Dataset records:
== Segment start ==
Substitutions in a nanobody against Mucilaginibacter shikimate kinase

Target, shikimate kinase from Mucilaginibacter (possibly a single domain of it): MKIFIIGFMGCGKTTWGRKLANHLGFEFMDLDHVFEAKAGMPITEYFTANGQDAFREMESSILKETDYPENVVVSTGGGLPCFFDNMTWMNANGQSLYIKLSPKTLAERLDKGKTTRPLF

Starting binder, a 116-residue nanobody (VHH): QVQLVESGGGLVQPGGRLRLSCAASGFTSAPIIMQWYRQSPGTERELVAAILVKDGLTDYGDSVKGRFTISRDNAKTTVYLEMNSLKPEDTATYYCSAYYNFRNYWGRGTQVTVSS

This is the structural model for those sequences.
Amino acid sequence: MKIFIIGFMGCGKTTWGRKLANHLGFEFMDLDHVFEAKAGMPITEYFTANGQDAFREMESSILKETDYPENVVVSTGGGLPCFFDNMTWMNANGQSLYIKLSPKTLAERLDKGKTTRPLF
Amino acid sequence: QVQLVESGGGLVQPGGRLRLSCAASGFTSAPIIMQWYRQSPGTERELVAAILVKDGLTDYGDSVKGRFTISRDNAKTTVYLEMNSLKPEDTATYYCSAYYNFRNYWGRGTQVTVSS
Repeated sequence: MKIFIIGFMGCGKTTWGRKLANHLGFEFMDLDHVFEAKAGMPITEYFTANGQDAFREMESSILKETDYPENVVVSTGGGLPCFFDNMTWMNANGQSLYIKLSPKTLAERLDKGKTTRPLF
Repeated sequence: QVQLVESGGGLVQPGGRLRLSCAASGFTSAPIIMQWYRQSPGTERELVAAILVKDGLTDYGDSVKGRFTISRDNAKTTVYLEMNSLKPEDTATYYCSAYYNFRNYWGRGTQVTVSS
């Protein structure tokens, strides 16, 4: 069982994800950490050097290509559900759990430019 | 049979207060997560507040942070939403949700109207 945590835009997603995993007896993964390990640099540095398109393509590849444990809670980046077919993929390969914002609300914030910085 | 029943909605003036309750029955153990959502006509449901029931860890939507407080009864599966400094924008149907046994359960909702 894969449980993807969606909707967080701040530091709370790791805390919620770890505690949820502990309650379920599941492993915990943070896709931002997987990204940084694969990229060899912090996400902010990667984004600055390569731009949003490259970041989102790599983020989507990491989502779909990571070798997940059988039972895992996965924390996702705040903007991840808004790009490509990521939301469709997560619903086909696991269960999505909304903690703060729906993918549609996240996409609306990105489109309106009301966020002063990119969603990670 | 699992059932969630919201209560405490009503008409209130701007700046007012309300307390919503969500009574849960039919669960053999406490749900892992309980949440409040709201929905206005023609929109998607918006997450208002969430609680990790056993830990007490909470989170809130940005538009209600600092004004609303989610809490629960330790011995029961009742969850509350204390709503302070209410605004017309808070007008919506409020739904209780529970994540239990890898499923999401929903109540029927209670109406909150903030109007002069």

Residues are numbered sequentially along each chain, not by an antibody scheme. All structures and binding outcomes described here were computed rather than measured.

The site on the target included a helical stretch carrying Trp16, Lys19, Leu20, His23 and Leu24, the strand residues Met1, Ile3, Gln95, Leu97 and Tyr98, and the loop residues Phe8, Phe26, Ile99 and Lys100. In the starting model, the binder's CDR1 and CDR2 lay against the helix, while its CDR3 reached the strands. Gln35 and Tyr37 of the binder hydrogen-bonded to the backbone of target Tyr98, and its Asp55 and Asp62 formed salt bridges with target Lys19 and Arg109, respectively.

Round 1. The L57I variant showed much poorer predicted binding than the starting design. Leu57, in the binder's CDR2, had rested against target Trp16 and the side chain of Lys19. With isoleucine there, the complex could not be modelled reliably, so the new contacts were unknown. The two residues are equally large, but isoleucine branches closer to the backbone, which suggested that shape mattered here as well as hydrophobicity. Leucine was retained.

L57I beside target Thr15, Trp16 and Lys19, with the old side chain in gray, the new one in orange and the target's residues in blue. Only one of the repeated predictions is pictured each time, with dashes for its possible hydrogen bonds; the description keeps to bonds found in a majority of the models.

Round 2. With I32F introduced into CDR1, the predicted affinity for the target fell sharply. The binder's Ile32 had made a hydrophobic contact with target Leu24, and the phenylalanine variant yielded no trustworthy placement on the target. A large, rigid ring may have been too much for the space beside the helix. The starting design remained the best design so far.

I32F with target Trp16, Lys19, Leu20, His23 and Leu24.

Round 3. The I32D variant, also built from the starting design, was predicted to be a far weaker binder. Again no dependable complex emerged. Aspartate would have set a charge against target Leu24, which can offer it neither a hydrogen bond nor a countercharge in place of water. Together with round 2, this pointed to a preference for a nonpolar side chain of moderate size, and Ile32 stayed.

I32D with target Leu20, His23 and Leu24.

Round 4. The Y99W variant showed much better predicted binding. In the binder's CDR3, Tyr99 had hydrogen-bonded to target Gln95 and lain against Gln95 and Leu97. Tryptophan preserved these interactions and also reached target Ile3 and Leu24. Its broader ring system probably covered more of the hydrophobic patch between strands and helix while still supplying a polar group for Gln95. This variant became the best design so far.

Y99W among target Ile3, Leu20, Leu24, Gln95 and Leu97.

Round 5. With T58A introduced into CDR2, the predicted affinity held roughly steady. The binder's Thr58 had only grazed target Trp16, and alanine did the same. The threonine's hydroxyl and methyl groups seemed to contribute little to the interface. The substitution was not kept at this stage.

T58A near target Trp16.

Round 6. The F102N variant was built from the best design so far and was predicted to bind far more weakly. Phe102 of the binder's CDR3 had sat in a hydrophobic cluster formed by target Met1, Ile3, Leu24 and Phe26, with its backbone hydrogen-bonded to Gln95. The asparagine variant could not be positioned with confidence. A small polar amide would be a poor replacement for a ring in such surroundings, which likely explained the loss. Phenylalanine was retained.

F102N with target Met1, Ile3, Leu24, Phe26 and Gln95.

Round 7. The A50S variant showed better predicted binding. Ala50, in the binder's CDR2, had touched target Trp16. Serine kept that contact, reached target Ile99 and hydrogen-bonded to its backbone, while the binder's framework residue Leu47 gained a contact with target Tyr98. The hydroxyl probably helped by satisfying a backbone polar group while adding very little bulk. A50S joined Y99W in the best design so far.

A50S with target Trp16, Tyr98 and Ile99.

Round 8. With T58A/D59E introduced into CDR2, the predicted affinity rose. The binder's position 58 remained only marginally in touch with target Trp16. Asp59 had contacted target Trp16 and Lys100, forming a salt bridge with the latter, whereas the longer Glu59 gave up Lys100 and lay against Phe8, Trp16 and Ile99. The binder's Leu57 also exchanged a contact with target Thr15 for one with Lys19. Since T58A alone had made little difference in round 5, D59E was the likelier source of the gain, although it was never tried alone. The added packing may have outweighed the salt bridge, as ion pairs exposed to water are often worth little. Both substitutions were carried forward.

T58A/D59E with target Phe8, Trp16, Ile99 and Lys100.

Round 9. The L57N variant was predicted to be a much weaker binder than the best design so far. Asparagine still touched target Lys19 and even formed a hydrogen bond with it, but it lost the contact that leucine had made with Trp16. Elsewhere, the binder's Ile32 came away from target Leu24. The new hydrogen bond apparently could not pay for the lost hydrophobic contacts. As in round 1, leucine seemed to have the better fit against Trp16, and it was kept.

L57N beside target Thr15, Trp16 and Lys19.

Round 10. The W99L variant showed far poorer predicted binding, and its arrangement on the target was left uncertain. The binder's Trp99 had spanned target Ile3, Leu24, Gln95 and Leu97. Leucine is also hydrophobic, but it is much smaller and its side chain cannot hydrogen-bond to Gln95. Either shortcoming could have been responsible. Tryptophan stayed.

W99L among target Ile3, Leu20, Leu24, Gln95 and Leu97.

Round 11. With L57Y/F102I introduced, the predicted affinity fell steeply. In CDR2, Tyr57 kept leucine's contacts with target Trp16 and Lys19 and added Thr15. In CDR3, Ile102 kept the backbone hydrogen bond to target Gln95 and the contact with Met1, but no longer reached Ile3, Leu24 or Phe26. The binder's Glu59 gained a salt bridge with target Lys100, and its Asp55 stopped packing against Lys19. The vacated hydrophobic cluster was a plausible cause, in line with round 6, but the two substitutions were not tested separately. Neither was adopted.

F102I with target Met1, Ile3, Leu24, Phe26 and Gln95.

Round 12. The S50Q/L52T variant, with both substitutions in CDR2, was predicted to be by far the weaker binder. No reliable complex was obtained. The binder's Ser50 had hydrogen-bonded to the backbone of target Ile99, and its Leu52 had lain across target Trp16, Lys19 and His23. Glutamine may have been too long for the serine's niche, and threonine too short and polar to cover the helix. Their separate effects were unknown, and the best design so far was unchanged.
== Segment end ==
● **Goal of the exercise**: Whenever the string "shikimate" shows up in a line of the records, copy that line.

● **Your solution**:
Substitutions in a nanobody against Mucilaginibacter shikimate kinase
Target, shikimate kinase from Mucilaginibacter (possibly a single domain of it): MKIFIIGFMGCGKTTWGRKLANHLGFEFMDLDHVFEAKAGMPITEYFTANGQDAFREMESSILKETDYPENVVVSTGGGLPCFFDNMTWMNANGQSLYIKLSPKTLAERLDKGKTTRPLF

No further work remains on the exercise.